PRES was first described by Hinchey et al.[1] in 1996 as a clinico-radiological entity, characterized by typical neurological deficits, distinctive MRI features, and usually a benign clinical course. Most cases in literature have occurred after hematopoietic or liver transplants.[4-7] Fifty cases of calcineurin inhibitor associated PRES in transplant recipients reported in the literature were reviewed by Singh et al. with only eight among renal transplant recipients.[8] Besenski et al.[9] looked at 77 consecutive renal transplant patients who presented with neurological symptoms and found MRI findings of PRES in 5%. These occurred most commonly within the first three months post-transplant, usually following immunosuppression given in the intravenous bolus form.[5] Severe hypertension post-solid organ transplantation can also cause PRES.[10]

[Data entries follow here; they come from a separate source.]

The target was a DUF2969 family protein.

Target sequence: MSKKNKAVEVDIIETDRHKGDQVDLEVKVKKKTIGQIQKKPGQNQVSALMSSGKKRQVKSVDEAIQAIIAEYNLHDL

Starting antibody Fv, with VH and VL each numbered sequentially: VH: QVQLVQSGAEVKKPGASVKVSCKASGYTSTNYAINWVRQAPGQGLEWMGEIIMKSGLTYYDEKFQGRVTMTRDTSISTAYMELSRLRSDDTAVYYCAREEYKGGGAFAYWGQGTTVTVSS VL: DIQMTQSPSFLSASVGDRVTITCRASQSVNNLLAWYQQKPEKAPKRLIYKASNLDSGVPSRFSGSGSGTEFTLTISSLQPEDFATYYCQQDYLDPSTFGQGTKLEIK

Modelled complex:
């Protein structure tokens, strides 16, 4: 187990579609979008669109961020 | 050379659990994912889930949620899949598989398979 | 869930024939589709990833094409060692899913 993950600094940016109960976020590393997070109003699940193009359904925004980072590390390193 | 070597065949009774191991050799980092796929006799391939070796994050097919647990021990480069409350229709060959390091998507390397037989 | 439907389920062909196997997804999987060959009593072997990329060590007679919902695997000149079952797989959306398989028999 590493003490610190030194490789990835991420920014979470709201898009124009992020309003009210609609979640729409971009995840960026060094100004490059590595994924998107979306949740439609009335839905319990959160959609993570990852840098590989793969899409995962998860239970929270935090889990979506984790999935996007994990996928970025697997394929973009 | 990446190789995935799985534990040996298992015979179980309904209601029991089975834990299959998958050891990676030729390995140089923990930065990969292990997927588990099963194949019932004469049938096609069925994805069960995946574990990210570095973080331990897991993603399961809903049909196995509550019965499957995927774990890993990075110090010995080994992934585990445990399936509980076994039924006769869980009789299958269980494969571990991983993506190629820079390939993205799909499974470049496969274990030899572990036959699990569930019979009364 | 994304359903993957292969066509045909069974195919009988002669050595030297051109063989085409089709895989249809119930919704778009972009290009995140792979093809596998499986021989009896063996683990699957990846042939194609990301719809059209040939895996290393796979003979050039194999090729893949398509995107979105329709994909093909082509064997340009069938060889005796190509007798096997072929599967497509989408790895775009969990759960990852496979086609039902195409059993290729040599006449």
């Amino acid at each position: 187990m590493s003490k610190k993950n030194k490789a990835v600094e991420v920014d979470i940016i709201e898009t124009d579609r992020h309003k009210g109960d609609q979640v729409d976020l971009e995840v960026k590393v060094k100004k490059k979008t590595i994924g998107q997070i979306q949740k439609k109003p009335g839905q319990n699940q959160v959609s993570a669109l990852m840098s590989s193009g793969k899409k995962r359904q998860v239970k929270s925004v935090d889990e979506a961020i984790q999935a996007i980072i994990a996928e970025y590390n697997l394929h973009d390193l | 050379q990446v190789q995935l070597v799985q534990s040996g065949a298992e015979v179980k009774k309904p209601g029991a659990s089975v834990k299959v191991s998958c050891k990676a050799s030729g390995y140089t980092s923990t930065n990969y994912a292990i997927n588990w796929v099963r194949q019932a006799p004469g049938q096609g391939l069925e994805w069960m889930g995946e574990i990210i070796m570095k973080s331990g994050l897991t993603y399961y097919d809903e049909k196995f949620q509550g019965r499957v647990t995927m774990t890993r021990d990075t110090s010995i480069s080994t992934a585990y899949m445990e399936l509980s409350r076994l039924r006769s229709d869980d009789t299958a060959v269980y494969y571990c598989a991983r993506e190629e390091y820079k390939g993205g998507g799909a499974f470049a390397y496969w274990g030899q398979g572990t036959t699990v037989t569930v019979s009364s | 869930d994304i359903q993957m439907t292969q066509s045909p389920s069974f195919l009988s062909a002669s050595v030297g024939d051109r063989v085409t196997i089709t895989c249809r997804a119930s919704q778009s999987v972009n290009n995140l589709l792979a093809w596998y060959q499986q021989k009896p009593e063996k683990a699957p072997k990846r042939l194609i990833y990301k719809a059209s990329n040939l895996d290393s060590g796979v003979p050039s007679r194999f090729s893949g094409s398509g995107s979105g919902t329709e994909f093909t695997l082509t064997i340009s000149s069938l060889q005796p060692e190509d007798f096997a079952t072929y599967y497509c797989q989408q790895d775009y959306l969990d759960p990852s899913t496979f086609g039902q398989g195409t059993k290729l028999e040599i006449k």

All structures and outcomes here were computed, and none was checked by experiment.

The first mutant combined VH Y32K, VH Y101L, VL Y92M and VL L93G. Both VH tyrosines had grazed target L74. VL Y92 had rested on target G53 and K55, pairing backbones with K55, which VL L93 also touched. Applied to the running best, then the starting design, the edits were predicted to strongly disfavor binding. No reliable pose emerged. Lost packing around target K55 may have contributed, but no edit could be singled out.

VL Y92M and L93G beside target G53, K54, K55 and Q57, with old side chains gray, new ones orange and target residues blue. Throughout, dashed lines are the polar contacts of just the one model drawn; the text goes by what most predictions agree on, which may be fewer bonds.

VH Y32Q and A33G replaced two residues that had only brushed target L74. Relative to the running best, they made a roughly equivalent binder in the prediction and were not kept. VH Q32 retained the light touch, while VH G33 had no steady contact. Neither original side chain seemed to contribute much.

Contributing factors that led to PRES in our patient are the young age, higher doses of corticosteroids, tacrolimus, and a prolonged period of uremia prior to transplant. In the article by Wong et al., most patients with PRES had serum tacrolimus level in the therapeutic range and unlike our case, tacrolimus was restarted after a brief period of withdrawal.[4] Other studies have shown that there is no correlation with neurotoxicity and the trough levels of tacrolimus.[511] A few case reports have shown high CSF tacrolimus levels, when corresponding serum levels have been within therapeutic limits.[4] Research of Yanagimachi et al.,[12] and Yamauchi et al.,[13] showed that polymorphisms in CYP3A5, ABCB1, and MDR1 genes were linked to calcineurin-associated neurotoxicity.

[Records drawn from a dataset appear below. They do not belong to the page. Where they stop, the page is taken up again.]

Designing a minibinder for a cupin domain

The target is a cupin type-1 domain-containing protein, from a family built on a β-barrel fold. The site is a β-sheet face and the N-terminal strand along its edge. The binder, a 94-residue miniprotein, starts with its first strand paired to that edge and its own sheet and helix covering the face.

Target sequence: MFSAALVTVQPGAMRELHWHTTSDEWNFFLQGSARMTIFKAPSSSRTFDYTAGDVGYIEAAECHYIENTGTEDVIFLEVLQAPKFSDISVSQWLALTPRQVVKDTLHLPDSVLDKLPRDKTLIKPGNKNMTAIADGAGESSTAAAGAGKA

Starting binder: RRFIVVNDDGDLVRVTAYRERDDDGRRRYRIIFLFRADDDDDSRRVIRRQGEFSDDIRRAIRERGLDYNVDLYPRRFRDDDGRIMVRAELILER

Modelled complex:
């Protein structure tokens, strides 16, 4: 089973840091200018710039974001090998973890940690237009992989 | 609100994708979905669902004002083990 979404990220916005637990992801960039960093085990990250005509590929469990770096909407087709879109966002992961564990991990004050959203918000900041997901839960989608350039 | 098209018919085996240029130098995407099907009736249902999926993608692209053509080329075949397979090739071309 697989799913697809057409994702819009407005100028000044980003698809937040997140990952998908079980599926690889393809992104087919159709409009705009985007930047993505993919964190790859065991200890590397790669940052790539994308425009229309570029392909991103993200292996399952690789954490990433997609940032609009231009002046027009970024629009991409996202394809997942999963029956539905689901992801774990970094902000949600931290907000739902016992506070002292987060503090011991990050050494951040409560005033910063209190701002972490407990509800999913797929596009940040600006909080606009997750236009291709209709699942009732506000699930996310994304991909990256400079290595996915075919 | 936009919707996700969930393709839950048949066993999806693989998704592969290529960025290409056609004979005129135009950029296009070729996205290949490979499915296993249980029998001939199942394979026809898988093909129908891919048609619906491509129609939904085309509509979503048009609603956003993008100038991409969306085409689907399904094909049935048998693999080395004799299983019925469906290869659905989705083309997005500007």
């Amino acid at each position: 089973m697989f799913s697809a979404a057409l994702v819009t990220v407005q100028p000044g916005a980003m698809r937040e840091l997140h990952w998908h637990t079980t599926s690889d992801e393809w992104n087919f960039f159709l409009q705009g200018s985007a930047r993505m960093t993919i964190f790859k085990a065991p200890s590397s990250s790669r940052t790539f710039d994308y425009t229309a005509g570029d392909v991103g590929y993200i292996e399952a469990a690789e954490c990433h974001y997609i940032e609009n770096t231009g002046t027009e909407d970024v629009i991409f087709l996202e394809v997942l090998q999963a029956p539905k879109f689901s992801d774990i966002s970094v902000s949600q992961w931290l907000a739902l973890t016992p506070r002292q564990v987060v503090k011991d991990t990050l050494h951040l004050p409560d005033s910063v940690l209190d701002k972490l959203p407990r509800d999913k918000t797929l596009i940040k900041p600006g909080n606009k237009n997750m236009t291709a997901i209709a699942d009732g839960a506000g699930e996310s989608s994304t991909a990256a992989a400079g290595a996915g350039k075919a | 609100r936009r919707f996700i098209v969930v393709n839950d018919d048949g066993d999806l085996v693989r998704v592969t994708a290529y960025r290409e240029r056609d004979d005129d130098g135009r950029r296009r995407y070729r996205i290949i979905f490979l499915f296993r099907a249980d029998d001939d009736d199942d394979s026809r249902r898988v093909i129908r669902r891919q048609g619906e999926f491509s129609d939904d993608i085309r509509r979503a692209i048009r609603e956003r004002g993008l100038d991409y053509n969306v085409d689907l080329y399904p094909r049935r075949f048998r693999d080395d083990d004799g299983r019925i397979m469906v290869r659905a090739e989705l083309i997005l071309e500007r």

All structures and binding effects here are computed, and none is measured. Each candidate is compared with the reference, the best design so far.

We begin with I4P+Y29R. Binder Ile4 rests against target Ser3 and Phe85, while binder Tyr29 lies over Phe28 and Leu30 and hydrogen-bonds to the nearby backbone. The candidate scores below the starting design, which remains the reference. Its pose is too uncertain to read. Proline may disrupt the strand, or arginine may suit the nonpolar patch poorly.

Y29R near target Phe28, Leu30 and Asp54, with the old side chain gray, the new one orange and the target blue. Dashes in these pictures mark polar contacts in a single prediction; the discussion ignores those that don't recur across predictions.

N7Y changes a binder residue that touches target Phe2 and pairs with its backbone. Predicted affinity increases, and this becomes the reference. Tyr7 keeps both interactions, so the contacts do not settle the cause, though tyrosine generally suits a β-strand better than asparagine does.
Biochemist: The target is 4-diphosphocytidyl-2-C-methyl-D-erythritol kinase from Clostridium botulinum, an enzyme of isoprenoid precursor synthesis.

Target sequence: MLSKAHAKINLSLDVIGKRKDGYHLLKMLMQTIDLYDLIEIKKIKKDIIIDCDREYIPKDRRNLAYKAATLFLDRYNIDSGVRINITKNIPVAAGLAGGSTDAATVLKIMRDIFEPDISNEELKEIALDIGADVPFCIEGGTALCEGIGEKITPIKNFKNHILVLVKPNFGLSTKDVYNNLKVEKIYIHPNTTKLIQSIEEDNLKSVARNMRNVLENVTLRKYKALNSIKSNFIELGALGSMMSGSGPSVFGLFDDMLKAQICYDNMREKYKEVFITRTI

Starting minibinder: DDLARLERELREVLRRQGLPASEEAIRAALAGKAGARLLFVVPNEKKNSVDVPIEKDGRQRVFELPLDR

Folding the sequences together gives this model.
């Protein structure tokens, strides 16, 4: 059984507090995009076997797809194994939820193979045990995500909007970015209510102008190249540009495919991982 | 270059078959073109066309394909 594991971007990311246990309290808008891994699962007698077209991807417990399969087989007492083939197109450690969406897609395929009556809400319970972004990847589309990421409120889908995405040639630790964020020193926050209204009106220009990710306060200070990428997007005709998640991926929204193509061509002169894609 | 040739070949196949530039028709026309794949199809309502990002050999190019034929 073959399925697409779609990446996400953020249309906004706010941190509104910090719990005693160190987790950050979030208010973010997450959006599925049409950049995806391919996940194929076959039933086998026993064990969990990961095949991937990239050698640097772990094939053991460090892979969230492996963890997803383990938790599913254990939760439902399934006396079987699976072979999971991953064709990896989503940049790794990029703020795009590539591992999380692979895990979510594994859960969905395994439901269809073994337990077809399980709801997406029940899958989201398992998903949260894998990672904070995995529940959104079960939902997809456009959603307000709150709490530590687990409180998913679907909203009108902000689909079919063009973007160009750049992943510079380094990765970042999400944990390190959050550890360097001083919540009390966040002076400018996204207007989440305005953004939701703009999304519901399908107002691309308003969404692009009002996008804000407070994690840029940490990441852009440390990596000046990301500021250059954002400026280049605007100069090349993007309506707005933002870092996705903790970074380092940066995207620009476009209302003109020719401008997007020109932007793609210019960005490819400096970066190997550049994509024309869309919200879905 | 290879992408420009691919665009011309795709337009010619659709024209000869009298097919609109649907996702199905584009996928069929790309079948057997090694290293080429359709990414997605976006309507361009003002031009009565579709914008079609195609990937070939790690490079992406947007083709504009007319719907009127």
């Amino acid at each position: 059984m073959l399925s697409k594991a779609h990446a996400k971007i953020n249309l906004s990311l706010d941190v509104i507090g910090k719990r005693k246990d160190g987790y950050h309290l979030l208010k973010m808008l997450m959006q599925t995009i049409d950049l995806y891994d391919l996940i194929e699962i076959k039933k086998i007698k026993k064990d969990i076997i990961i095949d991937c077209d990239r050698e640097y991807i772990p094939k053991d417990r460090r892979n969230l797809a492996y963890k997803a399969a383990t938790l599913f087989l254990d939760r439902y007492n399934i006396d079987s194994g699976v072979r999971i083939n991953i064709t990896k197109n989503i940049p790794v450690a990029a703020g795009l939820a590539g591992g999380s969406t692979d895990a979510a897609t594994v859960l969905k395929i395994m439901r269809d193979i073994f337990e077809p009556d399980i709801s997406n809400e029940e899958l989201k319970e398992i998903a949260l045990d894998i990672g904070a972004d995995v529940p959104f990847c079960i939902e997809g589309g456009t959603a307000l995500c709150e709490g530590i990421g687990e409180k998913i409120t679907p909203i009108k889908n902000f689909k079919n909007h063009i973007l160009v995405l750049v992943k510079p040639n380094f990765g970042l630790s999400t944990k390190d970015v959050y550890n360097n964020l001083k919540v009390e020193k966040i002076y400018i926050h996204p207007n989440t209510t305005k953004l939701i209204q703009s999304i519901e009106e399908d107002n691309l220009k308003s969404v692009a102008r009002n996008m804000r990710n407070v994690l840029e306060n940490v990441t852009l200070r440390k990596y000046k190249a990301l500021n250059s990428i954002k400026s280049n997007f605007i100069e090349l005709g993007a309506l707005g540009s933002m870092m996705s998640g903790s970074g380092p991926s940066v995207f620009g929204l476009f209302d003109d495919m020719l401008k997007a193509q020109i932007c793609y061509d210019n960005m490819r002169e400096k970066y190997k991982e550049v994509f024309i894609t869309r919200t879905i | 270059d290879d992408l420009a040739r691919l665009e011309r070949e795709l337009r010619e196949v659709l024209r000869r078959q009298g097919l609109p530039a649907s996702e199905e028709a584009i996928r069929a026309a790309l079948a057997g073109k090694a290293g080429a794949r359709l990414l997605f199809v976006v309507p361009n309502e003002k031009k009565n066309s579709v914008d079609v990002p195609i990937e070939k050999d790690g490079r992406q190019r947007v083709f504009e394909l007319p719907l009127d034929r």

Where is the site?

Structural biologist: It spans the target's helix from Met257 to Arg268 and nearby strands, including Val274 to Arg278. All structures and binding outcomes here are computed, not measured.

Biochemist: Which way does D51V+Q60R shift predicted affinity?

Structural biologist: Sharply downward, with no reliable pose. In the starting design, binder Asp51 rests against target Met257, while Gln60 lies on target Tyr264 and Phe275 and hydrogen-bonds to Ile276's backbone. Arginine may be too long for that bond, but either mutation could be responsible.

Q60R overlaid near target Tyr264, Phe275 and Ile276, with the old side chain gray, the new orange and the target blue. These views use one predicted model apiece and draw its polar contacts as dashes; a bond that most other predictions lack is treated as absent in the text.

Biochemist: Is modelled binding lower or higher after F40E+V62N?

Continuation of immunosuppression entails maintaining a balance between prevention of rejection and aggravation of neurotoxicity. In a setting of PRES with no suspected rejection and low-risk transplant, reduction or even temporary interruption of tacrolimus may be beneficial in neurological recovery. Though it is well recognized that blood levels of immunosuppressants do not correlate with the presence of PRES, it still remains the only practical aid for guiding physicians.[2] If the neurological recovery is delayed even after reduction, then temporary stoppage of calcineurin inhibitors may be necessary. Pharmacogenomic studies may help in identifying susceptible patients, once widely available as a diagnostic test. Our case exemplifies a rare scenario where rejection and PRES co-existed. Immunosuppression was intensified after informed consent was obtained from the family. This management requires therapeutic drug monitoring, dedicated ICU team, and neurologist supervision. A complete neurological recovery without cessation of tacrolimus has also been reported in two pediatric renal transplants by Parvex et al.[14] It is likely that our patient had a genetic polymorphism, though not formally tested, as he required high doses of tacrolimus (0.35 mg/kg/day) to achieve the desired trough concentration in the serum. Our report is the first to demonstrate that intensified immunosuppression, if clinically warranted can still be continued with close monitoring and control of blood pressures.